A review of City companies in 2018 also found only a few women in executive roles across the financial sector.
But one witness, Sarah Boon, the UK’s chief financial officer, disagreed with Baldwin’s belief that little had changed.
Boon told the Treasury Committee: “I don’t think it’s fair to say that nothing has changed since 2018.”
‘There is more focus on flexible working, which was not the case in 2018. There is also a much greater understanding of issues affecting women, such as menopause. “More can be done, but there have been some changes.”
Karen Northey, director of The Investment Association, said it was difficult to measure progress on issues such as inclusion and diversity across the investment management sector.

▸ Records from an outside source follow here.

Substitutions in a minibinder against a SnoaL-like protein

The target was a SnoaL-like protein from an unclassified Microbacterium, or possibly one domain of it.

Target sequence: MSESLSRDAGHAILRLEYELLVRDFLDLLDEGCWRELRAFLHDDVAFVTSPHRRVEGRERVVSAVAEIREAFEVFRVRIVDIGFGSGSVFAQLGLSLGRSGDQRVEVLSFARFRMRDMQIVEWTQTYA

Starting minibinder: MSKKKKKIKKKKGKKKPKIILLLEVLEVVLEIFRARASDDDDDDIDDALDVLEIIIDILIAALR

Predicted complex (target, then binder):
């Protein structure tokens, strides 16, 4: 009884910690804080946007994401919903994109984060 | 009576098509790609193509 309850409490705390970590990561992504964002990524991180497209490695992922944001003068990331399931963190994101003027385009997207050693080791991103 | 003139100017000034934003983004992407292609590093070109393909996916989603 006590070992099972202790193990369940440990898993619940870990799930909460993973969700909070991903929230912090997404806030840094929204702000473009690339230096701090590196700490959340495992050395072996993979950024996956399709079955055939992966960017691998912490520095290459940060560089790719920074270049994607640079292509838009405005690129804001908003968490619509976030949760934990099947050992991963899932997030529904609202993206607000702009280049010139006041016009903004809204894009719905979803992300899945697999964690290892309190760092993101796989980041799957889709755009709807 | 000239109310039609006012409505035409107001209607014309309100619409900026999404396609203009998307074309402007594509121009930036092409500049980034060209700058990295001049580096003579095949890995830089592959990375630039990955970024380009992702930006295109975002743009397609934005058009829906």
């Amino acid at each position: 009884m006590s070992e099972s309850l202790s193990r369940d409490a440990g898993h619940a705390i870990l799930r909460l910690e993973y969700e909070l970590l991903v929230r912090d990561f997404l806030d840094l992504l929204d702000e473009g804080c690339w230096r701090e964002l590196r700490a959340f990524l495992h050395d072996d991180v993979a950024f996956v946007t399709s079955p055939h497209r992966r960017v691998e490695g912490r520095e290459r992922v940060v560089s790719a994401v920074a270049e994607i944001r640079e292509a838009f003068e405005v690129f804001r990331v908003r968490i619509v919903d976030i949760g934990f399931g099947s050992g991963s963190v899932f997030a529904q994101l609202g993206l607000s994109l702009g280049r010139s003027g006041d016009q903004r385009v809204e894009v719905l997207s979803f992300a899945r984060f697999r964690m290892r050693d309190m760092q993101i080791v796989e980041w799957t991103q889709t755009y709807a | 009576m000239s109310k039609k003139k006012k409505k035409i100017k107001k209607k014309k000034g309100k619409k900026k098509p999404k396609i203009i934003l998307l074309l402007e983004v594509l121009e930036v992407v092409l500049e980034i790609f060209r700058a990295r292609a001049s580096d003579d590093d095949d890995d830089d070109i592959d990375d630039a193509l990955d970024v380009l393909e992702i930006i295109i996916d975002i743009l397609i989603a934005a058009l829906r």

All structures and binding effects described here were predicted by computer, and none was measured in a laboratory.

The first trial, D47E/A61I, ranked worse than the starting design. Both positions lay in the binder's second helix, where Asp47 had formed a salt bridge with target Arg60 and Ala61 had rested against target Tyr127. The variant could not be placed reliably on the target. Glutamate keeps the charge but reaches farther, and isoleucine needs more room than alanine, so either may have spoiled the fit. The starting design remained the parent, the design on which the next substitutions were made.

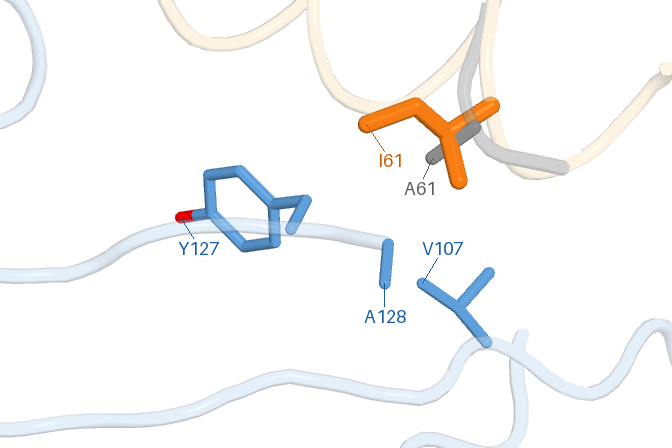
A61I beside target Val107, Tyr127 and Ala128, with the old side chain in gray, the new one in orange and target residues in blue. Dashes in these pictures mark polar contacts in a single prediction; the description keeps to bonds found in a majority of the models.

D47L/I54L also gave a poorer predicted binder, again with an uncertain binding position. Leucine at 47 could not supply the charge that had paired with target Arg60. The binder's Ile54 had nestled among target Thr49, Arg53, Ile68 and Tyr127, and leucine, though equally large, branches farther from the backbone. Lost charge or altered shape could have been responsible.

But, speaking ahead of a report published by The Investment Association on Thursday, Northey said there had been a “change in the pay gap” within the sector.

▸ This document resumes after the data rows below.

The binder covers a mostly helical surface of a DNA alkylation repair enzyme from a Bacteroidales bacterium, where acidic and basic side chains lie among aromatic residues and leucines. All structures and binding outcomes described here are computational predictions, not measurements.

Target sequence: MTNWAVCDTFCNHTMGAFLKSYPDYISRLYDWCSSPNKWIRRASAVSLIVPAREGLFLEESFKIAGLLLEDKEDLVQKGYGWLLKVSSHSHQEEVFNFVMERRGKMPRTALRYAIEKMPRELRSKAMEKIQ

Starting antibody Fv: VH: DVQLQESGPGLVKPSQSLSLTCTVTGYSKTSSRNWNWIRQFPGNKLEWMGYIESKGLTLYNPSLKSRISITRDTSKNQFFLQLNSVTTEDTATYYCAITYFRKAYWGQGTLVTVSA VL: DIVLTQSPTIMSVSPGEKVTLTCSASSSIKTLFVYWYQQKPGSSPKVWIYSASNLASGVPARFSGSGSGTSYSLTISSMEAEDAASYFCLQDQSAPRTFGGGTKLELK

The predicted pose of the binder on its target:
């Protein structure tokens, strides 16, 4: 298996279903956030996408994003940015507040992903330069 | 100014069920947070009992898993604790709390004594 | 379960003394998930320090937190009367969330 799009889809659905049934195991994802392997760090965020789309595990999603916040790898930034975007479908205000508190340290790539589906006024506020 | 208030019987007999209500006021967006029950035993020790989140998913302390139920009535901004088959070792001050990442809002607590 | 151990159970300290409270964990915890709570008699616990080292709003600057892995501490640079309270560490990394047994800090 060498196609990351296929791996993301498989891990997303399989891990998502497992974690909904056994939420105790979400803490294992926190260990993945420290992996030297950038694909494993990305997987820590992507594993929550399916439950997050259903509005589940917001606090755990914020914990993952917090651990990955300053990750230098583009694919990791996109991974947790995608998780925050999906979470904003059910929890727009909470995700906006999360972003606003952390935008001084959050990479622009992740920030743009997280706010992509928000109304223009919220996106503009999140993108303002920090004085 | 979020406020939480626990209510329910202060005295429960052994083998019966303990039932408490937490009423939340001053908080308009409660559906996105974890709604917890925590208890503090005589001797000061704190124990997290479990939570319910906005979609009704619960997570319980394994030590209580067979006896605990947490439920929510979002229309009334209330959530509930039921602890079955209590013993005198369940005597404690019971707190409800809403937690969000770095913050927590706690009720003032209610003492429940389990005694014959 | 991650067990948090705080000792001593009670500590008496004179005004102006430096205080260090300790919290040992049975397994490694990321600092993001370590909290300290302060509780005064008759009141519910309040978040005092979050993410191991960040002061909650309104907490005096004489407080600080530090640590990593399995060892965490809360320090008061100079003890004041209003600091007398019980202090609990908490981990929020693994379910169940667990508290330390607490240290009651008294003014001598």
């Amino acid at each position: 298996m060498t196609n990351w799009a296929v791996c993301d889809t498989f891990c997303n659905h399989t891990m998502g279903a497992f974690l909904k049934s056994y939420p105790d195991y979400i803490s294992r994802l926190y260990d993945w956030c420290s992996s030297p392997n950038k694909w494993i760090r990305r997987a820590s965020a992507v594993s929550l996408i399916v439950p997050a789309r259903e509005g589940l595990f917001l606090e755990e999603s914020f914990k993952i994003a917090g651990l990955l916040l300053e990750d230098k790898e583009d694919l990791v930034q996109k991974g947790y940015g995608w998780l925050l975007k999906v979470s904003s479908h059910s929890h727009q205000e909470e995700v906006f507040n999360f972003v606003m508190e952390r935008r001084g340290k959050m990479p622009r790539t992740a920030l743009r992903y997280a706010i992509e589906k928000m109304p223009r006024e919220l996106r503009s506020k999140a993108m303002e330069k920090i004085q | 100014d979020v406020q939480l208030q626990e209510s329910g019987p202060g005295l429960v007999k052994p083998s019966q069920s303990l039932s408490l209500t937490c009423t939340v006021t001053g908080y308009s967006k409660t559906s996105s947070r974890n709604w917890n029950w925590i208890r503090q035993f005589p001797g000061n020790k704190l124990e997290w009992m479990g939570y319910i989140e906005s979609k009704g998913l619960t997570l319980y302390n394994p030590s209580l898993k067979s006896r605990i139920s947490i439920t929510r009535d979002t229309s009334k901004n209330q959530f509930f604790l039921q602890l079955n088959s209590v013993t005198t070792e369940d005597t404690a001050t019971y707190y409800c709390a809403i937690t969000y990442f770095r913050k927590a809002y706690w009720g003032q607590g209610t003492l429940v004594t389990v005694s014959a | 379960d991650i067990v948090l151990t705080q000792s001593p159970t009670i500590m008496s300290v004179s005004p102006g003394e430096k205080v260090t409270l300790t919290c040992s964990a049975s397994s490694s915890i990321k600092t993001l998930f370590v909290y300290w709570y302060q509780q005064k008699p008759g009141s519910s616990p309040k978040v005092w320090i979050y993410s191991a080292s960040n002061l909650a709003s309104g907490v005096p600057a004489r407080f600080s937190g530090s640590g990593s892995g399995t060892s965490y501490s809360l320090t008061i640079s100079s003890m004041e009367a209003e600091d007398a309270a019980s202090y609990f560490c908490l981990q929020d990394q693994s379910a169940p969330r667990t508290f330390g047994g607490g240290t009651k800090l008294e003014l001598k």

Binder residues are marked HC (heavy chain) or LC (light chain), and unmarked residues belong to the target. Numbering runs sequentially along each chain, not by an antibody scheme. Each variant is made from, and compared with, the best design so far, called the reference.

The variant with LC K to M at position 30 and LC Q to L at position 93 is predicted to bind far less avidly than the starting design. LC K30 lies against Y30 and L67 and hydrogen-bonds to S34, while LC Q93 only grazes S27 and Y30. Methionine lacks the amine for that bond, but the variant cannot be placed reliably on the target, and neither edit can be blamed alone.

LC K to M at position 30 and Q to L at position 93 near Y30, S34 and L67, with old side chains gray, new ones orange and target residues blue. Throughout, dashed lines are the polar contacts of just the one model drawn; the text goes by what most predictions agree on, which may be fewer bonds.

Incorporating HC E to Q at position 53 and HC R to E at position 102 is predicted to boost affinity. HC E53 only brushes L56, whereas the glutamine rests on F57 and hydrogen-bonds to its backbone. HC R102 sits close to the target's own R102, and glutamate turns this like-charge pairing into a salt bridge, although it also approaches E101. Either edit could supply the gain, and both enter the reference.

Northey, while acknowledging that more progress needed to be made, said that “the average salary has changed from 31 per cent to 24 per cent between 2018 and 2022” across the investment management sector “so there is a smaller pay gap over there”.
Speaking out: In October, Baroness Morrissey said sexism remained “endemic” across the financial services sector.
Meanwhile, witness Yvonne Braun, director of the Association of British Insurers, said women’s representation at board level in the insurance and long-term savings sector had risen from 19 per cent in 2018 to 32 per cent. in 2022.
He said the Gulf was still “quite poor” but acknowledged there had been “a change.”
Adam Jacobs-Dean, chief executive of the Alternative Investment Management Association, said the picture at the senior level in the hedge fund sector was “not as good” as it could be, but suggested some progress had been made.
Jacobs-Dean said only about 20 percent of people in senior positions within the hedge fund sector were women.
She added: “Men are the majority in our sector, but we, as an industry body, are in a good position to be able to showcase the success that a number of women have had in building their careers in our industry.”
From the investigation, the Treasury Committee said it wanted to “gain information” about how the banking, insurance, investment management and hedge fund sectors are trying to address the issue of sexism in their sectors.
In October, as the Treasury committee launched its inquiry into sexism in the City, Baroness Morrissey, chair of the Diversity Project, an initiative in the UK savings and investment industry, said sexism was “endemic” across the financial services industry.
He called for independent reviews into how firms deal with sexual harassment complaints, adding that the Financial Conduct Authority could better use its powers to tackle the issue, including penalizing firms for failing to act.
Morrissey said there were “large areas” in the sector where improvements had not been made since 2018.
The FCA needs to have “real teeth” and issue clear guidance to firms about what is unacceptable. Independent investigations may also be necessary to ensure appropriate action is taken, Morrissey said.